What I am taking away is that you’d like to encourage brands to treat people by the Golden Rule: do onto others and all that. But I don’t know that immediately translates into becoming a brand advocate. I think that’s very much based on how well you like the product and how “cool” you think being associated with that product makes you. In my article on Marketing Profs (www.mpdailyfix.com) I refer to certain “Prom King” brands, such as Starbucks and Apple that people want to associate themselves with. But there are probably no more than a dozen of these brands. Everyone else has to find a different way to sell consumers.
And selling isn’t such a bad word. It’s what we do. When you appropriate nomenclature from other areas (our social lives) I fear that all that does is get people’s guard up. They don’t want advertisers to be their “friends.” They just want them to be honest and respectful of their time.
anyone expecting corporate america to start behaving rationally and in a human manner is high on crack. they sell mediocre stuff we need, we buy it.
there will always be exceptions. there always have been. but they're exceptional.
I don't mind being a consumer. I don't need a brand to be my friend.
What I do want, and companies seem not to have figured out, is a way to correspond or talk to someone when I have a problem with a product. When I had to replace a washing machine, I called the Proctor & Gamble 800 number and asked if Tide Free came in a formulation for frontloaders (the HE type, for "high efficiency"). The nice lady on the phone said yes, the product was new but it was on the market, and if I couldn't find it in the store, I should just ask the store to stock it. So I bought the frontloader and Tide sent me some coupons.
I never had a chance to use the coupons because they expired before Tide Free HE was available in my region. Requests to store managers, calls to Wal-Mart hq in Arkansas, complaints to my grocery chain's regional manager, and more were ineffective. I was advised by several people just to use regular Tide, only to use "half as much." The washer manufacturer's paperwork, however, said not to use regular detergent. I ended up buying a house brand at Sears that was high efficiency and fragrance free.
No one in the Tide brand staff would talk to me except the nice ladies on the 800 phone line, and they told me to use regular Tide -- and they sent me more useless coupons. The bulletin boards Tide had up on the Internet had plenty of complaints because the product wasn't available, but Tide execs weren't talking.

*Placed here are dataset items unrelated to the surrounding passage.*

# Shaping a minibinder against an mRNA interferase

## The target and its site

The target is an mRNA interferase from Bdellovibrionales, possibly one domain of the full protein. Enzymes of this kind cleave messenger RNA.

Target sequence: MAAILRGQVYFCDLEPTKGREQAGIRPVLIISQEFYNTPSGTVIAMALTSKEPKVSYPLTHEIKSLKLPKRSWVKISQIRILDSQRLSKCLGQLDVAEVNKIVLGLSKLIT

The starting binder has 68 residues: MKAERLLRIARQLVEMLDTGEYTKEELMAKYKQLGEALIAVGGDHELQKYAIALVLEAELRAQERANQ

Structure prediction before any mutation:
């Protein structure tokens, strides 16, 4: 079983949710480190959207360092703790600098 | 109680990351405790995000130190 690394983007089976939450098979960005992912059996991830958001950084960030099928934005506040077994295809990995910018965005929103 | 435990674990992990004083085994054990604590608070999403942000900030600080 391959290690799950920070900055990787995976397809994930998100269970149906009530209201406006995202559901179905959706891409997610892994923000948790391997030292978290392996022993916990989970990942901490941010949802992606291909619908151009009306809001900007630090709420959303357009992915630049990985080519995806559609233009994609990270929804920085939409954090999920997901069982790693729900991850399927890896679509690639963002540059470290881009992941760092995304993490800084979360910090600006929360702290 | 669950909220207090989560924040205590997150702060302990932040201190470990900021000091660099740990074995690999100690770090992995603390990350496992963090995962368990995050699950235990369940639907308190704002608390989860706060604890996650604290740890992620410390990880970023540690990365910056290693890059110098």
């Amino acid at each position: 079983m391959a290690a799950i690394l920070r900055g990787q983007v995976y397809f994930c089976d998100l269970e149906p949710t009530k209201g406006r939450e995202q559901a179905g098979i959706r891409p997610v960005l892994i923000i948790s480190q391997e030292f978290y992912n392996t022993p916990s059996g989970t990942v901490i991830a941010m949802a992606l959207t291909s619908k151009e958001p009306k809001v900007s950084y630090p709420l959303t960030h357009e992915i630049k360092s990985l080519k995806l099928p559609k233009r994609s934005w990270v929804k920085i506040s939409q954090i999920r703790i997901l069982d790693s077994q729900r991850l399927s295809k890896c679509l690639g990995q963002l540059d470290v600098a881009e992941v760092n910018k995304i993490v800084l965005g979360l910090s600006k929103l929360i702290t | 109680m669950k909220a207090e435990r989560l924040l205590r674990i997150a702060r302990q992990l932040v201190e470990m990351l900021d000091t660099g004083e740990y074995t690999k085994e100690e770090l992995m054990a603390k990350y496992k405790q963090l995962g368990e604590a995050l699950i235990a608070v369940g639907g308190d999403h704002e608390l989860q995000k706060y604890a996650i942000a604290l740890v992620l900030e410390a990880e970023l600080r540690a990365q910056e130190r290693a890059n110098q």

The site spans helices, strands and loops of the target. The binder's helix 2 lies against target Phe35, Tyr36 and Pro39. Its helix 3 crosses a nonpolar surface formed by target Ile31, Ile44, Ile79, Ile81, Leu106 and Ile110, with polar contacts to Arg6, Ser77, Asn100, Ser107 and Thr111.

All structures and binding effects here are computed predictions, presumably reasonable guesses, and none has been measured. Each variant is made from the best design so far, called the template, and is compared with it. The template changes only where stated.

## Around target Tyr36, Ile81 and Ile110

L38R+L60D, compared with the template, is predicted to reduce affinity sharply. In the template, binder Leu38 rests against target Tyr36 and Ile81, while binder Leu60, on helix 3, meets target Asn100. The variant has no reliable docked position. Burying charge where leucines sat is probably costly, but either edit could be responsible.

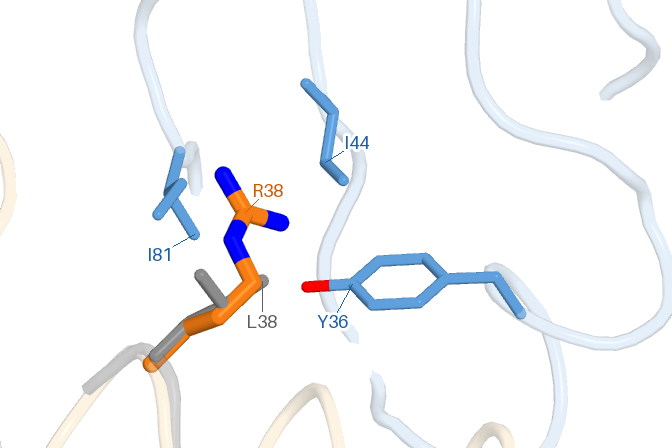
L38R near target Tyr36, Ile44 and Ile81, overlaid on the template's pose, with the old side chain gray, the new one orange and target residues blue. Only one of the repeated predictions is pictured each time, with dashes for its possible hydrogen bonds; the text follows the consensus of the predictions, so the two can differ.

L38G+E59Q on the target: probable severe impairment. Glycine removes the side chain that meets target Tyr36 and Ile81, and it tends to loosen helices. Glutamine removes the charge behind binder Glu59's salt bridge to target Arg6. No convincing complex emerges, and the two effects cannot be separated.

If I have a complaint, I want to know why the problem occurred, whether the problem will be fixed and when. If my complaint is unusual (for instance, if I was the only person who had allergies), then I'd like to know that my problem isn't likely to be solved.
A lot of my anger as a consumer comes from being unable to ask for help or give advice to a company because no one with the power to make changes ever deals with customers directly. Social networking isn't going to solve this problem.